The suffering servant who prays for us with loud cries and tears.
When we imagine Jesus, when we think of Jesus,
are we imagining who we want Jesus to be,
or are we willing to discover who Jesus really is?
It’s essential for us to really know Jesus
so that we can be his disciples.
“Whoever serves me must follow me,” Jesus says,
“and where I am, there also will my servant be.”
We are called to be that grain of wheat that falls to the ground and dies.
And when we look at a painting like the Grunewald Crucifixion,
when we see that disturbing scene of Jesus on the cross,
we get a better understanding of what it takes to be a follower of Jesus.
Maybe that frightens us.
Maybe we’d rather just look at the Jesus who knocks at the door,
who carries the lamb on his shoulders,
the Jesus of our childhood images.
But we don’t need to be afraid of what we’ll find
when we approach the real Jesus,
even if what we see is the Isenheim Altarpiece.
Because with Jesus, there’s always more than what meets the eye.
With Jesus there’s always hope in the midst of horrible suffering.
You see, what’s even more unusual about the Isenheim Altarpiece
is that it wasn’t painted to hang in a museum.
It was painted for the front of the altar in a monastery church,
the Monastery of St. Anthony in Isenheim, Germany.
That’s one of the things that makes this painting so famous.
It was used in a church.
Can you imagine coming to Mass here
and seeing this disturbing crucifixion scene in front of us
week after week?
Why would Grunewald paint such a horrific picture for a church?
It seems sadistic, perhaps.
But with Christ, suffering never has the last word.
Historians tell us that the monks of the Monastery of St. Anthony
specialized in hospital work,
especially for patients suffering from ergotism,
or what came to be known as “St. Anthony’s Fire.”
Ergotism was a horrible condition that occurred
when people ate grains or cereals that contained a certain fungus,
and it was almost like a plague during the Middle Ages.
It caused the skin to rot and shed,
and patients often had to have their limbs amputated.
People came to the Monastery of St.
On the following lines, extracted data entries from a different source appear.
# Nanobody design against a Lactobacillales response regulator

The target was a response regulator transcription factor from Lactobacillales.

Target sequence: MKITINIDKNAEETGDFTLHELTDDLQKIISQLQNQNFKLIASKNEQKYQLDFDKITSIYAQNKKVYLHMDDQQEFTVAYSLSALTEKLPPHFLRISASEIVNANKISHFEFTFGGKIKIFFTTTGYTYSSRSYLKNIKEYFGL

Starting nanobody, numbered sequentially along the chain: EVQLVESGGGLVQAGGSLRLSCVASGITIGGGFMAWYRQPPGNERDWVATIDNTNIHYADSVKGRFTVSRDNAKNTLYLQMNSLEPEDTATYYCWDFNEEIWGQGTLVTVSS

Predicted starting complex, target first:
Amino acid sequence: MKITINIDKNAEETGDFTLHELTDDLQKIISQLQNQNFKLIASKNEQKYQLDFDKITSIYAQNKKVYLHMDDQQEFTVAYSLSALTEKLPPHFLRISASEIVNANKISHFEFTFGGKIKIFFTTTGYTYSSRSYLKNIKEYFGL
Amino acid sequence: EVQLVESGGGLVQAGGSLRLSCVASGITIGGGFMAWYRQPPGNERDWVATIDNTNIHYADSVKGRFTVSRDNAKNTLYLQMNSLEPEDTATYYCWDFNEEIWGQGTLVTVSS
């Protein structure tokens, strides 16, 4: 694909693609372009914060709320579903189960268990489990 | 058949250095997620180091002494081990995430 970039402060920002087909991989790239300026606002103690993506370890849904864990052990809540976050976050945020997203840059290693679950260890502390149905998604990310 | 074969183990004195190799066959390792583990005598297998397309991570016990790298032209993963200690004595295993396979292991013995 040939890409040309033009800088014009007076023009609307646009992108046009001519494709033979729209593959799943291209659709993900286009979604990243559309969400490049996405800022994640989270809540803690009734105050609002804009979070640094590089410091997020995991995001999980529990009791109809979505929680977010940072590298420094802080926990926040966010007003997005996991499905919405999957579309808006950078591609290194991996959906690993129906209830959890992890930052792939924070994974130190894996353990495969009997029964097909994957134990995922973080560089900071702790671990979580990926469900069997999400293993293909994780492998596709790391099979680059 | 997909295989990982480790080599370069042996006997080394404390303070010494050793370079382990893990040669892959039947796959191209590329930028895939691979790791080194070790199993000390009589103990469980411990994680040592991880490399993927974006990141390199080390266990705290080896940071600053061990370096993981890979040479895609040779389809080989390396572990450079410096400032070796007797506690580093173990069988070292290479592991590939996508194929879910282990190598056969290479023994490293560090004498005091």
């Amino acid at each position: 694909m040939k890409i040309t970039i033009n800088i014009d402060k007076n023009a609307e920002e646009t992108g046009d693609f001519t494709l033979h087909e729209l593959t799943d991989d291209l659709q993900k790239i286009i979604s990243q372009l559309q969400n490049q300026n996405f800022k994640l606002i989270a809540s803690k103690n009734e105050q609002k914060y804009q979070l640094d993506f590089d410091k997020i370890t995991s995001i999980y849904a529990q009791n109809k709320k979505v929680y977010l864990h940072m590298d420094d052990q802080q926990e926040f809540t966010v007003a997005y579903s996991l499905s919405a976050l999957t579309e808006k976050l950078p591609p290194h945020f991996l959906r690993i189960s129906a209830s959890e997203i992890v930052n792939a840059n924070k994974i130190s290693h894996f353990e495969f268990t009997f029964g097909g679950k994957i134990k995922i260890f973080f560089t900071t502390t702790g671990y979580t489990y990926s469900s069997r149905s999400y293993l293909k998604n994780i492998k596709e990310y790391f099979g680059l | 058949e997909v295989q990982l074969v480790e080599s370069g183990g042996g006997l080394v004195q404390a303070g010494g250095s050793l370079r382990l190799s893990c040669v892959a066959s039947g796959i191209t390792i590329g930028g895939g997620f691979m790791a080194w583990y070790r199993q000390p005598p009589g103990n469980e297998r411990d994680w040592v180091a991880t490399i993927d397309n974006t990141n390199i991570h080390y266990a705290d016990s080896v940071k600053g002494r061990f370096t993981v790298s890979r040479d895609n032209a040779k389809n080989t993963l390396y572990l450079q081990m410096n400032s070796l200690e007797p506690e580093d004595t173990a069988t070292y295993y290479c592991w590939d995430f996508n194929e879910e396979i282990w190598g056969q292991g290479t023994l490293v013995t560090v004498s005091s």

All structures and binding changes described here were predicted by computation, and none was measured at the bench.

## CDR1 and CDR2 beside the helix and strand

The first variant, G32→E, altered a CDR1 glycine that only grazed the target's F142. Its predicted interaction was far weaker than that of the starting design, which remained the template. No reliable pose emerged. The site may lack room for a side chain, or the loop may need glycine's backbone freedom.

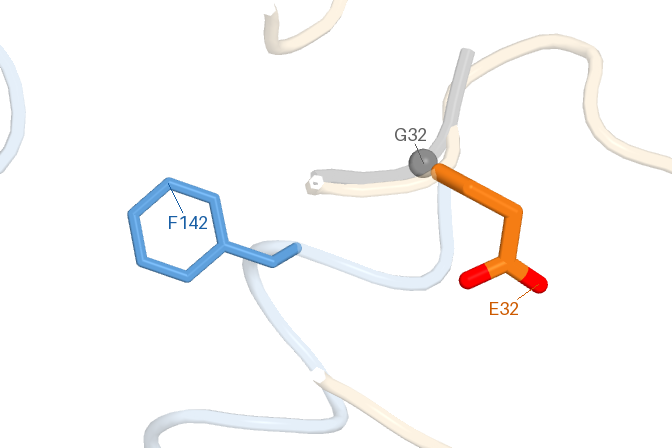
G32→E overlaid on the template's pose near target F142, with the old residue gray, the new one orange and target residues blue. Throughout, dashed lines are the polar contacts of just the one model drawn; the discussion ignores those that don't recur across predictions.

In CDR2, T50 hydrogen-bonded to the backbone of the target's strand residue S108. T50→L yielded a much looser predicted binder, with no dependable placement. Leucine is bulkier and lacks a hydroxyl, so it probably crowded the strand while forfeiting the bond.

Anthony to be treated for ergotism,
and while they were there, they would go to Mass.
Grunewald painted his crucifixion scene for them.
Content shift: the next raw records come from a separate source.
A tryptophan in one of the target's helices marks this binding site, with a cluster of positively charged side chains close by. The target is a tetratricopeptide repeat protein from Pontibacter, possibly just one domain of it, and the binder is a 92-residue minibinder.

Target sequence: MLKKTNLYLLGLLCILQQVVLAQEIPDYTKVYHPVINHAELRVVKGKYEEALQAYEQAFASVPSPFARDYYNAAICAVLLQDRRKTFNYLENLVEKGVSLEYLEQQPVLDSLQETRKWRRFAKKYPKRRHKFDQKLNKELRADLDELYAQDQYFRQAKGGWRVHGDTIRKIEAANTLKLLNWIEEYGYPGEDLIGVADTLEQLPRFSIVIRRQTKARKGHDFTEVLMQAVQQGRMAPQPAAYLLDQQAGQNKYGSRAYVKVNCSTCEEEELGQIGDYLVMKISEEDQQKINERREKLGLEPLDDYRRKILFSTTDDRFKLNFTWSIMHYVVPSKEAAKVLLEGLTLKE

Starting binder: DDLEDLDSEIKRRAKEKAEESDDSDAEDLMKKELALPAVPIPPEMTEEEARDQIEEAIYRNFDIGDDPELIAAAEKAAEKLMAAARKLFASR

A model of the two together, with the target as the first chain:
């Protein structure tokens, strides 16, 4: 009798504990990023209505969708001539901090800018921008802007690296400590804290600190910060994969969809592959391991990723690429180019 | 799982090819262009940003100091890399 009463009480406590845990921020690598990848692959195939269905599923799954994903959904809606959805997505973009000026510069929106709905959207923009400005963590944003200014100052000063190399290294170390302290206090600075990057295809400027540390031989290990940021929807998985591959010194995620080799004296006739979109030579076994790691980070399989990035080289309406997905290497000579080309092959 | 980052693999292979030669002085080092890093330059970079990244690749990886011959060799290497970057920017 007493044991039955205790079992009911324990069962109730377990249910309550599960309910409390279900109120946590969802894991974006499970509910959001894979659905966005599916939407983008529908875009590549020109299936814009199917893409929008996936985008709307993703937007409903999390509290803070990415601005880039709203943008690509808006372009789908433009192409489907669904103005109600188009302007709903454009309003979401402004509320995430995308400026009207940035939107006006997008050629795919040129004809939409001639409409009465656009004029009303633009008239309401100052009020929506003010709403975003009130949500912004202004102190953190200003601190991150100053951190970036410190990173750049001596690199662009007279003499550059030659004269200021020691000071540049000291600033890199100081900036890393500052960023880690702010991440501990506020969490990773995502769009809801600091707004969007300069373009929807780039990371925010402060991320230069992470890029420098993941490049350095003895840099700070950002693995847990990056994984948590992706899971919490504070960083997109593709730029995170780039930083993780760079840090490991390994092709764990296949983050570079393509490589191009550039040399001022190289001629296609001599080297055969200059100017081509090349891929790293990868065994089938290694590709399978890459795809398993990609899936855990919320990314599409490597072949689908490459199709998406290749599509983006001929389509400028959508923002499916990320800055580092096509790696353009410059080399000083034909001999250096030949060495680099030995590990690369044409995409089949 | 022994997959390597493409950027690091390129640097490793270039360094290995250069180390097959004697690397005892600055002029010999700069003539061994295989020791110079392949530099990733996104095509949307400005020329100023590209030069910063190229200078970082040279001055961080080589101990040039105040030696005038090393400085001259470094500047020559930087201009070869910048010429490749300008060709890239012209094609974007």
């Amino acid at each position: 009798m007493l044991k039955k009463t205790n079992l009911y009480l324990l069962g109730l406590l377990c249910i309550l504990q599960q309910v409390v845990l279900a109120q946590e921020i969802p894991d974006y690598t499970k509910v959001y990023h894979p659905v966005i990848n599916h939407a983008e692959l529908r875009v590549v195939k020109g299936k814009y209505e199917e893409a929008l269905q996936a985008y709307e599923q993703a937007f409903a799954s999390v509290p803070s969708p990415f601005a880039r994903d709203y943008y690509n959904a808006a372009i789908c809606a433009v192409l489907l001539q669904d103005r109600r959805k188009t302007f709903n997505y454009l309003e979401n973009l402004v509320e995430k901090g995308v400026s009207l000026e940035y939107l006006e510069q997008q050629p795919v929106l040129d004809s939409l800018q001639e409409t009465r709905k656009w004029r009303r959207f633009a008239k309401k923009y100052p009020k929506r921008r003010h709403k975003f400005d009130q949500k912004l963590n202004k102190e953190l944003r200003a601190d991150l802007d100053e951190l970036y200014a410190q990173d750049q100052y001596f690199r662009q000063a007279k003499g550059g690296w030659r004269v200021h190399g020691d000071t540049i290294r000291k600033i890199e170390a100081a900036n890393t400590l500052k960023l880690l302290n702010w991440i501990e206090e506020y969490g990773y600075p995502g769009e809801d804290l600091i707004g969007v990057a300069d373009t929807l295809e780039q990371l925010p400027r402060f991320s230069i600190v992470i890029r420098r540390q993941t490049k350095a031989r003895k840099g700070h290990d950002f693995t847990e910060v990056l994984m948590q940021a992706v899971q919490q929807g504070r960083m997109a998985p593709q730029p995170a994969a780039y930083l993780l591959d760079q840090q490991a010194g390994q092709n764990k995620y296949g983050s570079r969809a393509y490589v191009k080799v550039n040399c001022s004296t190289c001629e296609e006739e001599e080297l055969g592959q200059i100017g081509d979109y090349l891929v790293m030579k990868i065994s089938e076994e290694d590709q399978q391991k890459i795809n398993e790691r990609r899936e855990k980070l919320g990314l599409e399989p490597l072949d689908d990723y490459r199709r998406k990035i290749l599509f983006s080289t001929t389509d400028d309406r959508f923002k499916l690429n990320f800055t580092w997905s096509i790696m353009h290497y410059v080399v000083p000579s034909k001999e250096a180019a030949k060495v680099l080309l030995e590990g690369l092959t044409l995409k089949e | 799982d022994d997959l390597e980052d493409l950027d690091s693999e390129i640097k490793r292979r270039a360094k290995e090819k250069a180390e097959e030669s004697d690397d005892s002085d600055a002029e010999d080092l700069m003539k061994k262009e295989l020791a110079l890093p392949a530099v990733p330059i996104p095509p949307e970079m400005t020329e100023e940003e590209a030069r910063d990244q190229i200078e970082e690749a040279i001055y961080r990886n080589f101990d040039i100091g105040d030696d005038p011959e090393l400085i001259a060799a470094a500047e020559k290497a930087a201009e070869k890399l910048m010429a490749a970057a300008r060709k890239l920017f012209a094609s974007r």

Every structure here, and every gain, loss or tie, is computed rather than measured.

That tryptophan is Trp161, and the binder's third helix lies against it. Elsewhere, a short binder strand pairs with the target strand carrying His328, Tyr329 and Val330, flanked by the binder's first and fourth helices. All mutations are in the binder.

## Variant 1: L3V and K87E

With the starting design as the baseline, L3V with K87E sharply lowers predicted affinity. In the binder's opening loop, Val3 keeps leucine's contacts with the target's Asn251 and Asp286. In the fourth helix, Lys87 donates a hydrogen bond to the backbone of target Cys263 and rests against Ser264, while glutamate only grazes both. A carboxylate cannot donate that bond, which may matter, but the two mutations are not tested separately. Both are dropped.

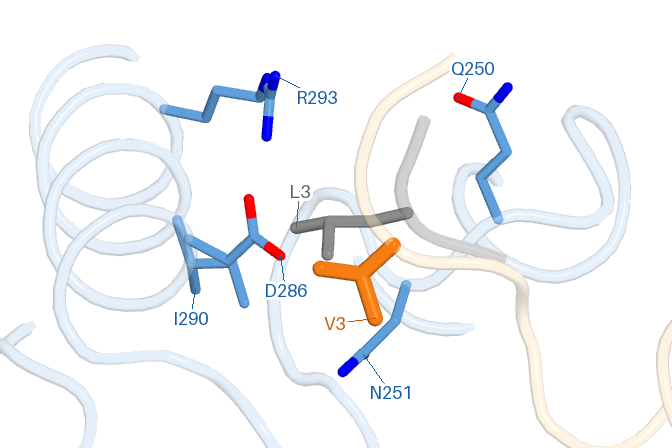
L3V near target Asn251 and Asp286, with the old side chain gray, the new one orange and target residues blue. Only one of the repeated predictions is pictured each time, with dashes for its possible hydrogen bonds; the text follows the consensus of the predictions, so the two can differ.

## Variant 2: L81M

The crucified Jesus of the Isenheim Altarpiece
has the symptoms of ergotism.
When the patients of the monastery came to Mass
they saw a God who suffered with them.
Where we see horror, they saw hope.
They saw a God who loves them.
And if God can take on that kind of suffering
and transform it into resurrection,
then our suffering can be transformed into resurrection.
That is the hope of Easter.
The challenge of today’s liturgy in these closing days of Lent
is to move beyond the images of Jesus
we’ve carried with us since childhood
and see the real Jesus;
to meet the Jesus we have been avoiding,
the Jesus we haven’t been seeing,
even if the sight is disturbing,
so that we, too can see in him the hope of Easter.